A discounted cash flow (DCF) model values a business using the present value of free cash flows that the business is expected to generate over a forecast period, and beyond that through a terminal value. Free cash flow to the firm (FCFF) is typically calculated as net operating profit after tax (NOPAT), plus depreciation and amortisation, less net increase in working capital and capital expenditure (capex).
The ongoing build-out of AI infrastructure has led companies competing in this area to sharply increase their annual capex outlay. This dynamic has been particularly visible among hyperscaler businesses such as Amazon and Alphabet. Whilst this isn’t necessarily a bad thing, it does create problems when attempting to value such businesses with a DCF.
The key challenge is that a business can remain profitable at the NOPAT level whilst generating little or negative FCFF where capital expenditure is sufficiently high. In this situation, a DCF becomes especially sensitive to assumptions about how long elevated investment persists and the returns it ultimately generates.

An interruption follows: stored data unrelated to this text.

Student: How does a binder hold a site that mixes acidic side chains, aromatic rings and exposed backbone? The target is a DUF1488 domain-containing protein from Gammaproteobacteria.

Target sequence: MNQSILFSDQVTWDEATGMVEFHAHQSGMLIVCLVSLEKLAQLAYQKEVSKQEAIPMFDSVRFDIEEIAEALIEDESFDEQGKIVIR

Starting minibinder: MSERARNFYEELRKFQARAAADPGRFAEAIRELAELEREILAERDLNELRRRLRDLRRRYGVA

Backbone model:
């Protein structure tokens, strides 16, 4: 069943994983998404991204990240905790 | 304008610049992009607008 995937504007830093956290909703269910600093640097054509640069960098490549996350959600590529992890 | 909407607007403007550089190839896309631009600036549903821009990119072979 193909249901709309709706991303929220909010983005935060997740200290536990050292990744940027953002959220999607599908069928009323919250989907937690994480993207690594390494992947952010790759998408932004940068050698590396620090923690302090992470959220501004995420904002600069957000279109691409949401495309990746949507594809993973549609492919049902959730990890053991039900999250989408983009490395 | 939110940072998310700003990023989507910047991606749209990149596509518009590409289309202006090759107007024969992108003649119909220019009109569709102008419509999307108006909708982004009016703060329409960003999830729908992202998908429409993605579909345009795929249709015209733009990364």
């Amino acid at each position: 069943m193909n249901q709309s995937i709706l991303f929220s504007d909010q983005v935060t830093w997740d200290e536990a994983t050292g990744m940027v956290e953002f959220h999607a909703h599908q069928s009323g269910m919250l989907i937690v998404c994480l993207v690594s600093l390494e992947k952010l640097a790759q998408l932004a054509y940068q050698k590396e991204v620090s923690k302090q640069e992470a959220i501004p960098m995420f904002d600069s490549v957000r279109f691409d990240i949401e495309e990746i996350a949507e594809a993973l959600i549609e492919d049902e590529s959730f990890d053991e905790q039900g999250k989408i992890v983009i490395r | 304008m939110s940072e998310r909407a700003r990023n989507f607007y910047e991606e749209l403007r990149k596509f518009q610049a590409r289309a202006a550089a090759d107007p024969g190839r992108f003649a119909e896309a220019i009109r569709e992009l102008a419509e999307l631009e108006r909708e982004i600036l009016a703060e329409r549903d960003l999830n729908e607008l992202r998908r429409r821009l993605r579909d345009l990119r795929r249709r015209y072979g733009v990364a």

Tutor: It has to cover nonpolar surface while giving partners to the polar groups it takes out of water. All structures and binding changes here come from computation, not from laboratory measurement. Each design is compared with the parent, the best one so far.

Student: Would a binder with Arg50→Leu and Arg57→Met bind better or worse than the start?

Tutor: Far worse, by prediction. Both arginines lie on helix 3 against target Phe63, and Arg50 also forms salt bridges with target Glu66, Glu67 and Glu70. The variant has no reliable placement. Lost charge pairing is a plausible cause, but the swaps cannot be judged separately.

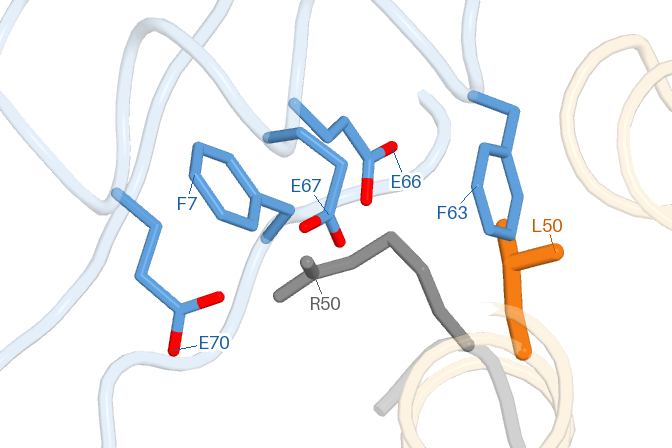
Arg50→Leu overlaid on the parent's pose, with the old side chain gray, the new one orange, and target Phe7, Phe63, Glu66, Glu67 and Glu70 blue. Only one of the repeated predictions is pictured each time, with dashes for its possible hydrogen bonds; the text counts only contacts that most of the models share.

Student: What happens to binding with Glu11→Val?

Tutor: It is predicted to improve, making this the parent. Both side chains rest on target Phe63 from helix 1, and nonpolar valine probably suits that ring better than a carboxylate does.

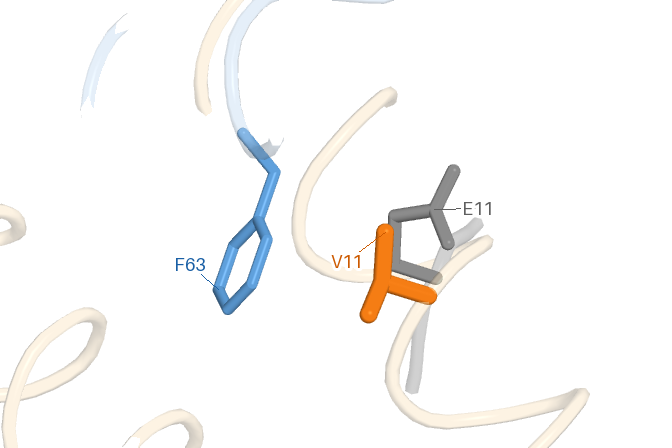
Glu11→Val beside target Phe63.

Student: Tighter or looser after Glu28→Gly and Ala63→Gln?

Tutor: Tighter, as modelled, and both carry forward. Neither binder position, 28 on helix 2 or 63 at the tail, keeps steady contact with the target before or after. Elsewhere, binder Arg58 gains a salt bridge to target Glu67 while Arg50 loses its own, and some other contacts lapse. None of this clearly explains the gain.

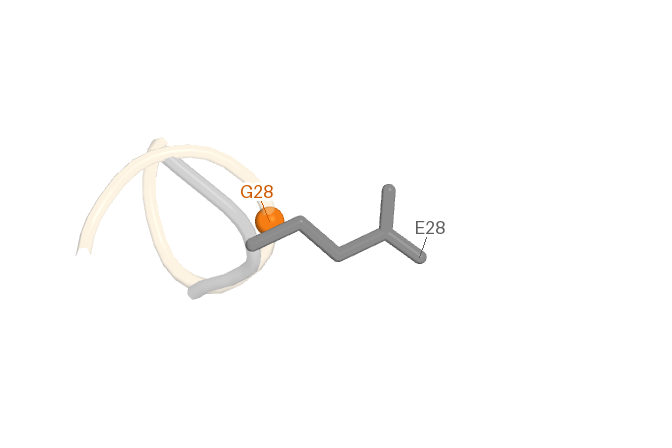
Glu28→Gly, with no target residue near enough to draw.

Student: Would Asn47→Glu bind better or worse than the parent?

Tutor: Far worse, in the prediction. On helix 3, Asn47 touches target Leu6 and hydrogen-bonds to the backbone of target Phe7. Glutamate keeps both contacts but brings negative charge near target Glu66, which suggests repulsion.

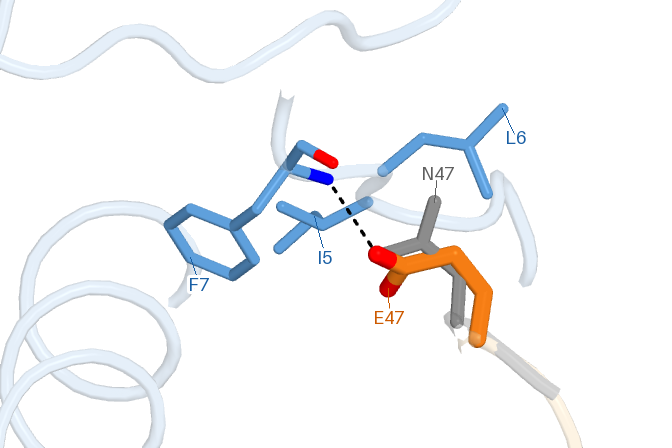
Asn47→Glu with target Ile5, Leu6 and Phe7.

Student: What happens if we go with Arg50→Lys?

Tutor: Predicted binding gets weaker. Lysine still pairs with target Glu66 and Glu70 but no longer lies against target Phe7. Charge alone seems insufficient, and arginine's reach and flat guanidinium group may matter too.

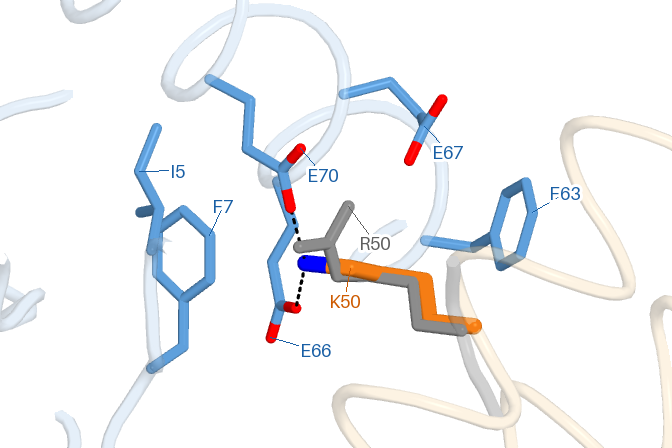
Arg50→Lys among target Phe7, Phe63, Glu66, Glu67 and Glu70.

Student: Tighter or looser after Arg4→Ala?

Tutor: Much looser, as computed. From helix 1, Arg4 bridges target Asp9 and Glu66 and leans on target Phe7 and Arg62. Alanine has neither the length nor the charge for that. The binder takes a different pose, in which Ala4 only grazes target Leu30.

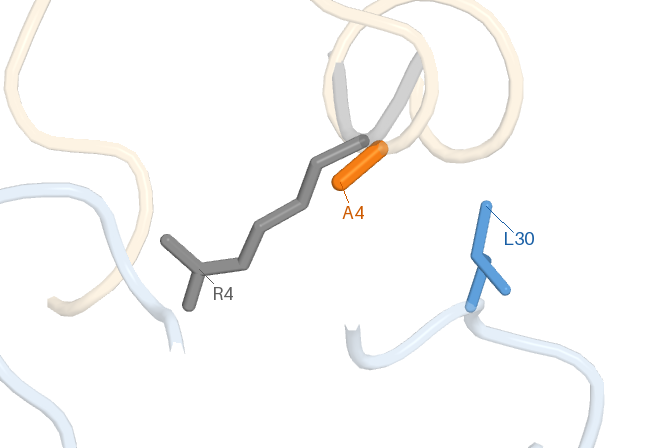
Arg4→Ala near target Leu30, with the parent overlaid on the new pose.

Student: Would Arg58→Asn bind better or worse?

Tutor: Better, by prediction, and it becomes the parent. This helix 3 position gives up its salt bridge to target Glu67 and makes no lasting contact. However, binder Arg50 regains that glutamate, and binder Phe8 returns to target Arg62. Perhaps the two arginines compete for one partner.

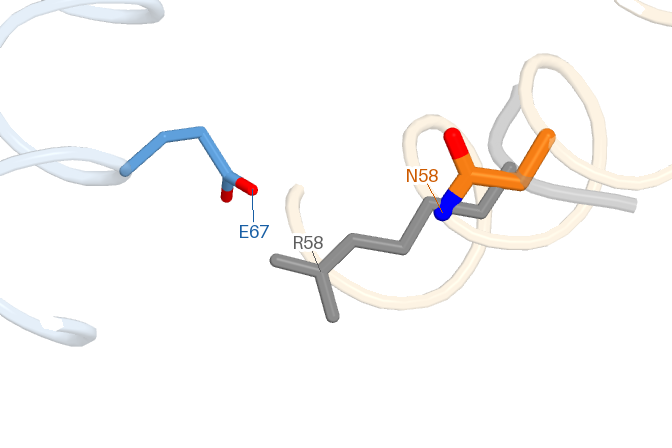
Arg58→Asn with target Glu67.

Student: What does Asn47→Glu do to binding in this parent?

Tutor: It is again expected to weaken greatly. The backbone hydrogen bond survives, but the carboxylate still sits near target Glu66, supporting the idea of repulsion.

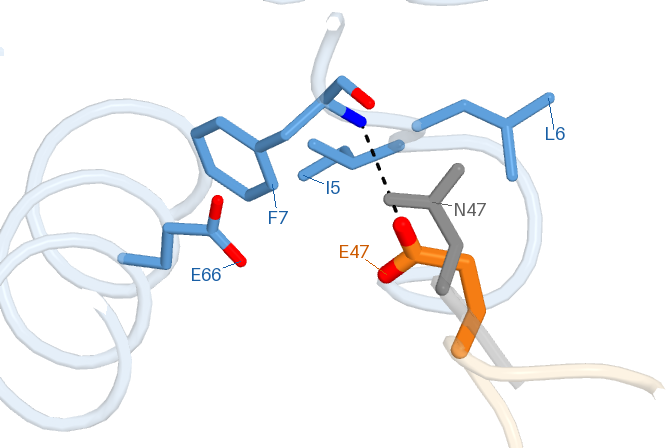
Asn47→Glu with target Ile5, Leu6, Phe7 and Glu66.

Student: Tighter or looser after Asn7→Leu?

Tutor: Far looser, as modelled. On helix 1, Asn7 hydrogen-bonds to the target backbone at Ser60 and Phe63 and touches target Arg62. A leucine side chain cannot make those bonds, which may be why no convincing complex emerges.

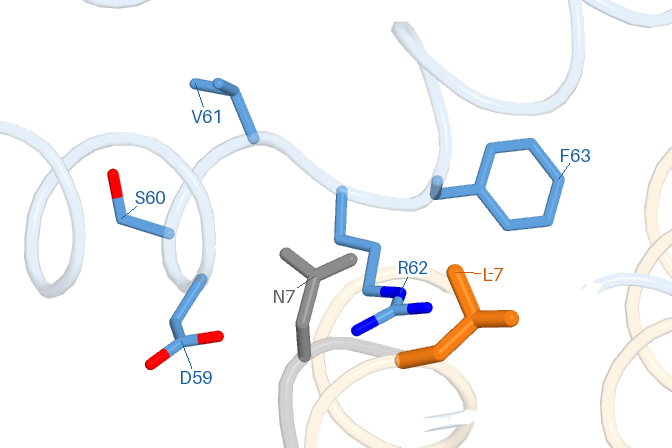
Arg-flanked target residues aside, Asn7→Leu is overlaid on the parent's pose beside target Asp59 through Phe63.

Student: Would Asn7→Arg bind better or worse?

For AI-related capex spending, the key consideration is at what point investment translates into future FCFF generating capacity. This is particularly important for terminal value – usually the largest proportion of a DCF’s value. A perpetual terminal value cannot sensibly be based on indefinitely negative FCFF. The model must therefore assume that free cash flow generation normalises to a sustainable level in or before the terminal year. The further that normalisation is pushed into the future, the more valuation depends on uncertain long-term assumptions rather than cash flows visible today.